··· Data for review
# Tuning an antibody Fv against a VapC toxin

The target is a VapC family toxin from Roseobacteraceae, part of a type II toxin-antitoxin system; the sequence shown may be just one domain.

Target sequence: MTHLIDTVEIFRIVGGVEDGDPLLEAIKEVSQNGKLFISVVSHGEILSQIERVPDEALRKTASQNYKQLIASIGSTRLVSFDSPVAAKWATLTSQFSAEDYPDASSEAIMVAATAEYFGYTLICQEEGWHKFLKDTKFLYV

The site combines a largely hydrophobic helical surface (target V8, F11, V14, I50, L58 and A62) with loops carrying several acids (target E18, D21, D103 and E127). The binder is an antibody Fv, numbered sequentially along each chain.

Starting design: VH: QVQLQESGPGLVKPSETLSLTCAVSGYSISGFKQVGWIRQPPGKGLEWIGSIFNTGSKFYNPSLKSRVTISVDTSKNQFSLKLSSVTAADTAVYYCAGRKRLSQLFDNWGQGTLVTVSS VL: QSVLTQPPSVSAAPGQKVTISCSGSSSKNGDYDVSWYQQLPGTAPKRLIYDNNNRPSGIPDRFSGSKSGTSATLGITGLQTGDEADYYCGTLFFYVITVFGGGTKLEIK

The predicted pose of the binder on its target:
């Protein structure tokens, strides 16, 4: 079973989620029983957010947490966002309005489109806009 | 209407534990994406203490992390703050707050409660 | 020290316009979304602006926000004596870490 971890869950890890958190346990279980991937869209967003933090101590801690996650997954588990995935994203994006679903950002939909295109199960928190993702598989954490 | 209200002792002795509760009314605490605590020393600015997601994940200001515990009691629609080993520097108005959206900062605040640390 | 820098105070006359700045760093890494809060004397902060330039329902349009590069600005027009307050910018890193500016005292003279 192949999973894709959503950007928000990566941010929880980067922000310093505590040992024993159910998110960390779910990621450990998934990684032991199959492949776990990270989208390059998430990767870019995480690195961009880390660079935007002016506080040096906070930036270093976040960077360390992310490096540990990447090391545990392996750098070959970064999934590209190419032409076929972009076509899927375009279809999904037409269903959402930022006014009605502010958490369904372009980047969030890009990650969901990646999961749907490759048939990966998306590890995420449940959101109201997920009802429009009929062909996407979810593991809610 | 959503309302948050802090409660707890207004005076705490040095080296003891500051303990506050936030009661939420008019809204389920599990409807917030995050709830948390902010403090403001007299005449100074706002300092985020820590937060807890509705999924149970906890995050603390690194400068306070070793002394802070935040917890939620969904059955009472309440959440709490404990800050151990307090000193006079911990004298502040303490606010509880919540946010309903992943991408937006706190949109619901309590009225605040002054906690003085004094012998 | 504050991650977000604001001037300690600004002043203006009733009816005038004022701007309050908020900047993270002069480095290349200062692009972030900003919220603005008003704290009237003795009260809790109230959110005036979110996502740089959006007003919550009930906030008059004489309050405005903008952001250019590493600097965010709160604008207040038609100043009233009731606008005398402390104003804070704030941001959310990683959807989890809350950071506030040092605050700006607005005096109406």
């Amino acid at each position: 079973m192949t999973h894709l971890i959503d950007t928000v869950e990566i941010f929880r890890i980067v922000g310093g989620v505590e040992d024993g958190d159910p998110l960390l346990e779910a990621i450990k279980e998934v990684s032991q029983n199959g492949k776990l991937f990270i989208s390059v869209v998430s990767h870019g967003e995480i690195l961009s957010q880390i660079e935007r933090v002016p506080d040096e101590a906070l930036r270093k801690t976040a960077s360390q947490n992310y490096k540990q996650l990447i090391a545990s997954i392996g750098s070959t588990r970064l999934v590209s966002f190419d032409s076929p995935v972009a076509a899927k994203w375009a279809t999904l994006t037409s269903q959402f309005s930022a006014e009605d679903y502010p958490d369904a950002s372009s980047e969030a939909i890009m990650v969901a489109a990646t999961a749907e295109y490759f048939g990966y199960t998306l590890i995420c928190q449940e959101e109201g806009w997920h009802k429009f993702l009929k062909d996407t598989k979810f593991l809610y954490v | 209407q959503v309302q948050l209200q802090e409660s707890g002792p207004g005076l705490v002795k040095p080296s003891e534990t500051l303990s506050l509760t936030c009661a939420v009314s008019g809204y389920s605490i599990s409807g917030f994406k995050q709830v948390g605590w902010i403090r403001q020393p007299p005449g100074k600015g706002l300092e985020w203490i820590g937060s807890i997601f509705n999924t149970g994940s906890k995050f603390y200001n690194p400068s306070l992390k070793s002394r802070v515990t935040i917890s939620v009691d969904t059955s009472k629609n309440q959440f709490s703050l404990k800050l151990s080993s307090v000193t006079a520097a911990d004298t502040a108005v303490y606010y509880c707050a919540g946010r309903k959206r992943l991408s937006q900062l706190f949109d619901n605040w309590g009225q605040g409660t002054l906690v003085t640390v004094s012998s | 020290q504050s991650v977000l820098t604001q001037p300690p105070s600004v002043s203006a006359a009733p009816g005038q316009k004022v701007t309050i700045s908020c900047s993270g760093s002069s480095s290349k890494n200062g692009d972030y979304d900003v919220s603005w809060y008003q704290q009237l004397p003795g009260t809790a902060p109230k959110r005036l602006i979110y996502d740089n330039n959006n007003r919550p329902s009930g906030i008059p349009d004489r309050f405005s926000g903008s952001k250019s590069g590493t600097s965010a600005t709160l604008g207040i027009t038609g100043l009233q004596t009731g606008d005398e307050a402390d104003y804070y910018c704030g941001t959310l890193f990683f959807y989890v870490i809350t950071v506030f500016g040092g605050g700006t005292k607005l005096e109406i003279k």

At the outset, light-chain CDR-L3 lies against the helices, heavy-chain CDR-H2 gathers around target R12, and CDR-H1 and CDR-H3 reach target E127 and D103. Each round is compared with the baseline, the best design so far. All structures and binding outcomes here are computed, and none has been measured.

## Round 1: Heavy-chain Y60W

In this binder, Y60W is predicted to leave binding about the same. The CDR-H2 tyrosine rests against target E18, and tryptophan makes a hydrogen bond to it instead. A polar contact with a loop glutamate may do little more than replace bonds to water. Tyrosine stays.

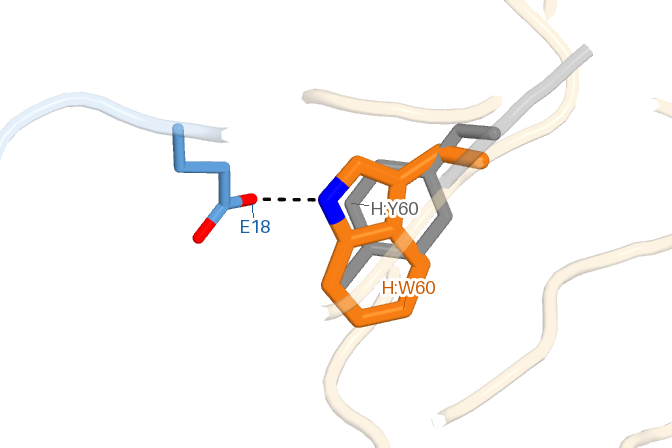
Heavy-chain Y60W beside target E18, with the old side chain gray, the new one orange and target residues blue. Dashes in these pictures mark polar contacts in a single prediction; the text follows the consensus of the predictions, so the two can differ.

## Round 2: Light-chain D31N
······
Action item:
Which lines above contain the word "toxin"? Show each of them.

Task answer:
# Tuning an antibody Fv against a VapC toxin
The target is a VapC family toxin from Roseobacteraceae, part of a type II toxin-antitoxin system; the sequence shown may be just one domain.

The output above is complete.